Ultimately, the course aims to equip participants to better understand Muslim contemporary discourse about the res publica, better contextualise the demands for religious law in public life, and to better ascertain the theoretical and practical feasibility of postulated religious alternatives to the still-dominant secular model of governance.
What you will learn
Overview: Presenting the Course
This week, we try to give you an overview of the themes and principles that we will focus on during the course. We look at the current state of the countries in the region and present the role of religion, the challenge of modernity and the different responses to modernity, which we will revisit thematically during the next weeks. It is highly recommend to read my article “Contested Universalities of International Law. Islam’s Struggle with Modernity” in this week’s readings to gain a better understanding of the argument put forward throughout the course.
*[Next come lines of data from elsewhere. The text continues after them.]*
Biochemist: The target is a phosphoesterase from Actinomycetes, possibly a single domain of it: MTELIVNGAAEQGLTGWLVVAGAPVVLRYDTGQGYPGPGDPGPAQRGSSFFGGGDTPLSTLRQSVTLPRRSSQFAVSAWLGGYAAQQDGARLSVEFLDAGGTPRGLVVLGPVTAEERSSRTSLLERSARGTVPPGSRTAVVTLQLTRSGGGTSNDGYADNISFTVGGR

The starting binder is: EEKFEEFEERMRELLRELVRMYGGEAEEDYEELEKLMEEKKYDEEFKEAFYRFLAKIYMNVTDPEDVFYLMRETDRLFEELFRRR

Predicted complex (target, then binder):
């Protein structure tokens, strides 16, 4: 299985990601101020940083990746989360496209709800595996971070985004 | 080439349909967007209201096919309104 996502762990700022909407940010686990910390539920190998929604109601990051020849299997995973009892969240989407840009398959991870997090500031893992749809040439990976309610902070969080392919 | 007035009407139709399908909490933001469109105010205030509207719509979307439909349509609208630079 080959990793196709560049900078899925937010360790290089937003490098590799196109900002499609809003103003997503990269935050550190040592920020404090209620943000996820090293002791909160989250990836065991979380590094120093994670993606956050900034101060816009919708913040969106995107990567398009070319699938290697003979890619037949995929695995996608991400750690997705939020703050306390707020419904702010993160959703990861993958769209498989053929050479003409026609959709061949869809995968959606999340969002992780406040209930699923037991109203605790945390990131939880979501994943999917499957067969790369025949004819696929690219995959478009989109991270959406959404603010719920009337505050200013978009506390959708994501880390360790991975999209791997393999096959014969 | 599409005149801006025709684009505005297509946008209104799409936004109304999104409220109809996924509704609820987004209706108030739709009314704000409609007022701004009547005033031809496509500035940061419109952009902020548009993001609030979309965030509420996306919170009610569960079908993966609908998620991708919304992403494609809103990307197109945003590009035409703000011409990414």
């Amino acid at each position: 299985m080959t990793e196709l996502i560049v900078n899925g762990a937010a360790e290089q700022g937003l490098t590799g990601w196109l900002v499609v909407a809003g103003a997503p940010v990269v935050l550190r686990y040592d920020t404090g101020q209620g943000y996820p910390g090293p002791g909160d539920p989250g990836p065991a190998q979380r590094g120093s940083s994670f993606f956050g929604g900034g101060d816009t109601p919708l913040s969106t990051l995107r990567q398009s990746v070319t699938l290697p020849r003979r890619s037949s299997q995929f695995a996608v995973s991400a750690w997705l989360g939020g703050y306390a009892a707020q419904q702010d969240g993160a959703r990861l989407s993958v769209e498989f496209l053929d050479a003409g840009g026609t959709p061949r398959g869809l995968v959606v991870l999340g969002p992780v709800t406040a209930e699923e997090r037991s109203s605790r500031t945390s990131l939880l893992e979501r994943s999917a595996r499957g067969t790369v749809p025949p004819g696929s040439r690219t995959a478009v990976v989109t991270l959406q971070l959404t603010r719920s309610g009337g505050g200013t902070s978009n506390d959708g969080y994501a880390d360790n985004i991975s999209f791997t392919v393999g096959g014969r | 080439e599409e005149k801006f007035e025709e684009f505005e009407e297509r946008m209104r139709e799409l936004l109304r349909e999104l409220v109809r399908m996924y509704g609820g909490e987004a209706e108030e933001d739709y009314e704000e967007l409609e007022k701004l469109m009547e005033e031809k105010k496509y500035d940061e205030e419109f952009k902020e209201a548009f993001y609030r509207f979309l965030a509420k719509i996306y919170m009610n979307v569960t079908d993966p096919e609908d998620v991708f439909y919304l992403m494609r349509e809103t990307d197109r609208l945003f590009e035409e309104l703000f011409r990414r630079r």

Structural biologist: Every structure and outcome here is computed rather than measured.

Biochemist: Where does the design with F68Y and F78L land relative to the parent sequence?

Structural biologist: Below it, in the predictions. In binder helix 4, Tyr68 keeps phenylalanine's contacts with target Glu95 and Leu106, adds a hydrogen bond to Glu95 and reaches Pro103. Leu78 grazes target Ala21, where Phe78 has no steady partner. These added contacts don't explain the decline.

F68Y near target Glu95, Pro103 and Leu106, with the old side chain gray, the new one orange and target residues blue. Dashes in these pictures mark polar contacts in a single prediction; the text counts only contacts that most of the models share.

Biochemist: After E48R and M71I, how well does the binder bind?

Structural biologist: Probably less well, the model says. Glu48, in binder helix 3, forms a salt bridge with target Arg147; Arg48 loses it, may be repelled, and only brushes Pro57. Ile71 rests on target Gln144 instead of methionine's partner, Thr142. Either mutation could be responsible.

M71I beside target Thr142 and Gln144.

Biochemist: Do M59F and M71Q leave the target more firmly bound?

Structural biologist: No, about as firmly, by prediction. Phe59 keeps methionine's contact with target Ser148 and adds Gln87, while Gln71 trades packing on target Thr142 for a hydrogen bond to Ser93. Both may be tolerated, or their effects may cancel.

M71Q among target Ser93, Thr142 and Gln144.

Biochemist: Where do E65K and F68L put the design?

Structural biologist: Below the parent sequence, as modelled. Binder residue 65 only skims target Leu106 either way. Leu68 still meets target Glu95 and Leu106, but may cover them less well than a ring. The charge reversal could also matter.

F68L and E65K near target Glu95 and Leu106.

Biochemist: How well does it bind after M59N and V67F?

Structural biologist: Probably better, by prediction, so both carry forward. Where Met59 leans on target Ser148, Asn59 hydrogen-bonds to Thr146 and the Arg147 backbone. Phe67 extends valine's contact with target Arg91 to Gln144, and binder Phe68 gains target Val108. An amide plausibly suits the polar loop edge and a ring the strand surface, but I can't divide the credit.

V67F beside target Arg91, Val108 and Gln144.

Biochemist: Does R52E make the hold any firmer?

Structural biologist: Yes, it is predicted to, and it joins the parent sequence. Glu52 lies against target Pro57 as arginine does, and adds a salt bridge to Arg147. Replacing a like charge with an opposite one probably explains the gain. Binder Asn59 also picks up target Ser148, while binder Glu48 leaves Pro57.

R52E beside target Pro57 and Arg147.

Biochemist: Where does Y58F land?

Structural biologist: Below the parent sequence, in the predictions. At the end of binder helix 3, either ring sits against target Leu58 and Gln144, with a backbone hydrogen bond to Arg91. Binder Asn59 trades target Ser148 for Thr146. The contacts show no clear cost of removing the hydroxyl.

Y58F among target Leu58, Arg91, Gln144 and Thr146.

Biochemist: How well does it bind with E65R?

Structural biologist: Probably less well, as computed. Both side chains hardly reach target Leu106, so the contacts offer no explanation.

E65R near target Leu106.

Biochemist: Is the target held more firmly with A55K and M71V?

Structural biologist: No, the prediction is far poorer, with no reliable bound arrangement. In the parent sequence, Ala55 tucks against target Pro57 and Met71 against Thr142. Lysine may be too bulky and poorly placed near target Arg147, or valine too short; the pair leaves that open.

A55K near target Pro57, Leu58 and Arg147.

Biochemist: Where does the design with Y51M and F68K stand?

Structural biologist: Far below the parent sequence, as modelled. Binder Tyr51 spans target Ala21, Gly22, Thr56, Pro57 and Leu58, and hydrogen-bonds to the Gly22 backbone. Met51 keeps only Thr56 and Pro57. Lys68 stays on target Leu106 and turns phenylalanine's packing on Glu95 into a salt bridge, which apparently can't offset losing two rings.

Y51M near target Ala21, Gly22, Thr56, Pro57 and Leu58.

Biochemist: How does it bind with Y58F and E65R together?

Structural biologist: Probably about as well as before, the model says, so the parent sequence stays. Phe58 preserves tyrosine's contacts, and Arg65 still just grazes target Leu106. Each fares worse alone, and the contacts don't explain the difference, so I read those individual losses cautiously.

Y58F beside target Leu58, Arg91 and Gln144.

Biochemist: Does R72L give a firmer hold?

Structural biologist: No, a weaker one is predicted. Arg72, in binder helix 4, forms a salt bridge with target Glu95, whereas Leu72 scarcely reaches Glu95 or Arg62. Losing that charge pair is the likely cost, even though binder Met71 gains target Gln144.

Ottoman Empire and Modern Turkey
This week, we look at Turkey and at the history of the Ottoman Empire, whose legacy continues to influence many countries in the region today. Turkey occupies a special place due to its explicit constitutional and social commitment to secularism and a self-conscious emulation of the Western model. Keep the four models of adaptation in mind while watching the lectures of this week as well as the next ones.
Egypt and Maghreb
This week concerns the region where the so-called “Arab Spring” originated: North Africa. We will focus especially on Egypt due to its historical importance, relative size and the impact its politics have had on other Arab and Muslim countries. Following the Secularism/Emulation model exemplified by Turkey last week, this region represents the second broad approach to modernity, namely Religious Modernism/Reform.
Saudi Arabia & The Gulf
This week we will look at the Gulf Monarchies, especially at Saudi Arabia. The impact of essentially free oil income defines the social and governmental structure of this sub-region, so we will focus on the character of so-called rentier economies and their socio-political impact. These countries represent the third broad approach to modernity, namely Traditionalism, that is the notion that there is no need to change inherited socio-political structures.